Management of Authority Lists (aka controlled vocabularies, aka code lists) is a big issue for NARA and other agencies. List changes should not require coding changes or re-compiling. NARA submission forms have fields that are conditionally optional or required, with inter-dependency between fields. Depending on state, some fields need to be insensitive to input and other fields need to be displayed or hidden.

The traditional HTML with JSP approach is too subject to code list changes. Schema changes cause a recompile of JSP code. It is harder to programmatically determine when to validate data input. Use of xsd:enumeration and annotations is inadequate for representing complex, multi-column code lists.

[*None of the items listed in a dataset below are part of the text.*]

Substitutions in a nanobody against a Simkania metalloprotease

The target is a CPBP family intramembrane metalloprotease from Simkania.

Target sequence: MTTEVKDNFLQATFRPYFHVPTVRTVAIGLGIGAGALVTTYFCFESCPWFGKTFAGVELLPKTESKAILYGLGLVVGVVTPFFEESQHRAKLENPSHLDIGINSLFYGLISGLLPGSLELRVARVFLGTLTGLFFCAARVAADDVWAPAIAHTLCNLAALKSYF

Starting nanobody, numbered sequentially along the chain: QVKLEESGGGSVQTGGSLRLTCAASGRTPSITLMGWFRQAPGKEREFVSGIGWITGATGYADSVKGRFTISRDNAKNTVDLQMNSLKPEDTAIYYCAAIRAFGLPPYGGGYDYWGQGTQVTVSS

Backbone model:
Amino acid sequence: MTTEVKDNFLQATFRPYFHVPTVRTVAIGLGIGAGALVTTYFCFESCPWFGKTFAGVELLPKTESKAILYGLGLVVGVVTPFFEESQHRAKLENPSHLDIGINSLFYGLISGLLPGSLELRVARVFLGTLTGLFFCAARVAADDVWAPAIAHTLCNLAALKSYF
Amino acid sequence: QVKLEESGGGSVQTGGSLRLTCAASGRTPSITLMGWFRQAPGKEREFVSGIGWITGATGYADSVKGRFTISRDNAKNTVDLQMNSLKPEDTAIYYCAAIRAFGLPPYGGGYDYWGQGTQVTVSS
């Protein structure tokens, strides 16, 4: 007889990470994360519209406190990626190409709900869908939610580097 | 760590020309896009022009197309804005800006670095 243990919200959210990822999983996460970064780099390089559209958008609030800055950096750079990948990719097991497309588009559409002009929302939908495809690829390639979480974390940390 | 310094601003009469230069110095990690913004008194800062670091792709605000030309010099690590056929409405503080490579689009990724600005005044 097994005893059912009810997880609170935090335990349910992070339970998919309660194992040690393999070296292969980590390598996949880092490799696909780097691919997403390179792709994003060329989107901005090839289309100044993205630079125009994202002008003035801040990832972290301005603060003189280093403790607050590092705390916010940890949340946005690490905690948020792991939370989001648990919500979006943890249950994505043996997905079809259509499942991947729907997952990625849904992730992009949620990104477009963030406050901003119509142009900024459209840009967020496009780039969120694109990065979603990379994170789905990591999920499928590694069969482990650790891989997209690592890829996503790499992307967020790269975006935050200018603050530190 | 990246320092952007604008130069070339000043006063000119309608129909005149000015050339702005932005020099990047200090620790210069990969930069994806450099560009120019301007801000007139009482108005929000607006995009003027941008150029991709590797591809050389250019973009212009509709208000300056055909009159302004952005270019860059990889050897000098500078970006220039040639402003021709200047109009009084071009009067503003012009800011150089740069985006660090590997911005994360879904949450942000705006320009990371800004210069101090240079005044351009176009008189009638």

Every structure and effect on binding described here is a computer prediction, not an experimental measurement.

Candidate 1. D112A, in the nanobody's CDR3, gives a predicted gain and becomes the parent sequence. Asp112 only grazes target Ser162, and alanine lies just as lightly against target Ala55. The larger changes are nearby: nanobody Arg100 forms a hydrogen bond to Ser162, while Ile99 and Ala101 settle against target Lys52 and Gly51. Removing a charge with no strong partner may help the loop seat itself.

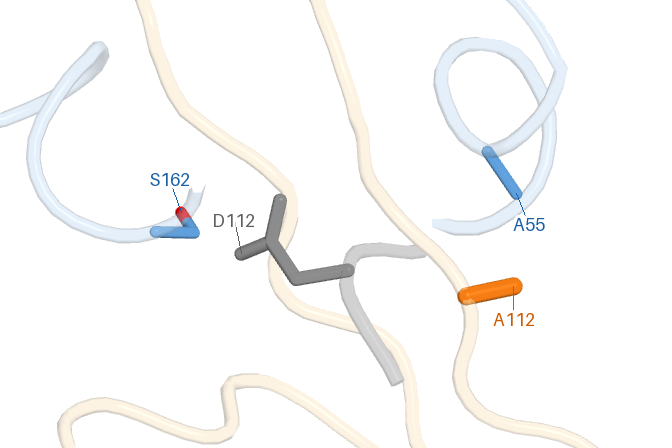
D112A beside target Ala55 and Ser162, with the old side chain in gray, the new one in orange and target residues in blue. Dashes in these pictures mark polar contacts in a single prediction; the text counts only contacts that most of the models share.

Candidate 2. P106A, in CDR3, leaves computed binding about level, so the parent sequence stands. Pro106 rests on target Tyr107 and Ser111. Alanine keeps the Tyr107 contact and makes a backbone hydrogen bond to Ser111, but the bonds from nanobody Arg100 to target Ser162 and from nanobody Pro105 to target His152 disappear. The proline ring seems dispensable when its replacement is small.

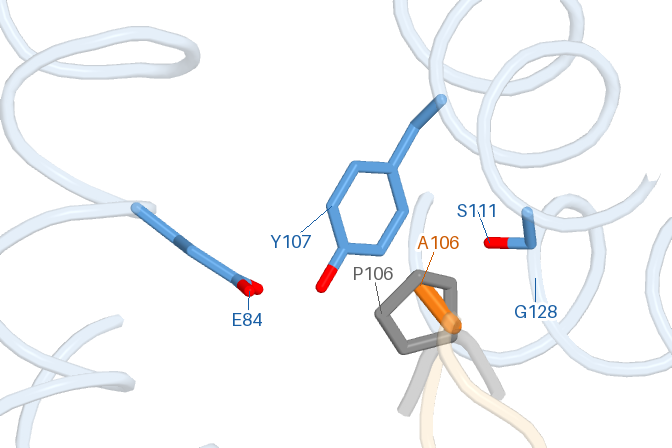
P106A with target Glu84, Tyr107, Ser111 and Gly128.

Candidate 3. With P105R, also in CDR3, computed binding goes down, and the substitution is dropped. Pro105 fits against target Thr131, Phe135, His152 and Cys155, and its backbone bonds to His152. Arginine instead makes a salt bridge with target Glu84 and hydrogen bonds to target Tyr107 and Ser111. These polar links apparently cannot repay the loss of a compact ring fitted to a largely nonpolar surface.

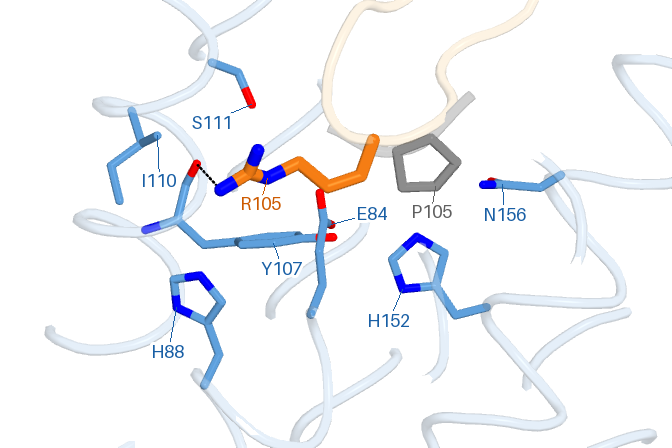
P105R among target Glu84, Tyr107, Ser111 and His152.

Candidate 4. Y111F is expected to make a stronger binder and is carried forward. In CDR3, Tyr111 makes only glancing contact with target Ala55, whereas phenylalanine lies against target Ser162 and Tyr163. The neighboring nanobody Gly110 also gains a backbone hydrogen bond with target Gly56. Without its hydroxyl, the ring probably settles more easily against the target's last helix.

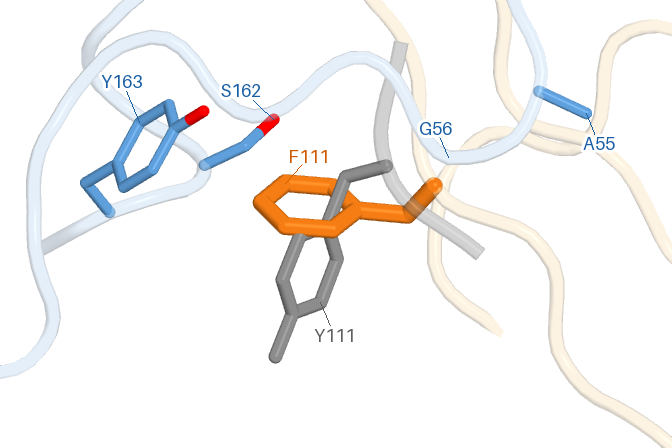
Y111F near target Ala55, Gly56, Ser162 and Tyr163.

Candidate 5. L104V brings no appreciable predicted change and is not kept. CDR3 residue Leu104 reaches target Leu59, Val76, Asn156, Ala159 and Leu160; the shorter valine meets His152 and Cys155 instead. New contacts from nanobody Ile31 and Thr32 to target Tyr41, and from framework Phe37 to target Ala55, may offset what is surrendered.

In contrast, according to Betty Harvey, XForms offer NARA many benefits such as modularity, reuse, separate evolvability, consistency of error messages, data integrity, performance, easier data exchange as XML, etc. The ERA team has implemented a comprehensive XForms solution by leveraging genericode from the OASIS Code List Representation Technical Committee. Their solution which includes an Orbeon XForms server provides an intuitive archive submission authoring system. The verbose genericode files is processed into smaller “fat free” versions via a custom XSLT. User form interactions can control dynamic form changes, such as which code list to display, fields that appear or are hidden, and so on. XForms Bind is pretty powerful and permit variables in XPath expressions.

Use of genericode in particular and, to a lesser extent, XForms are of interest to me personally so I know I’ll be reading their paper. Betty Harvey has also made her XForm Controls examples available. She also prepared her slides in XML using XSLT to conform to the W3C Slidy presentation library.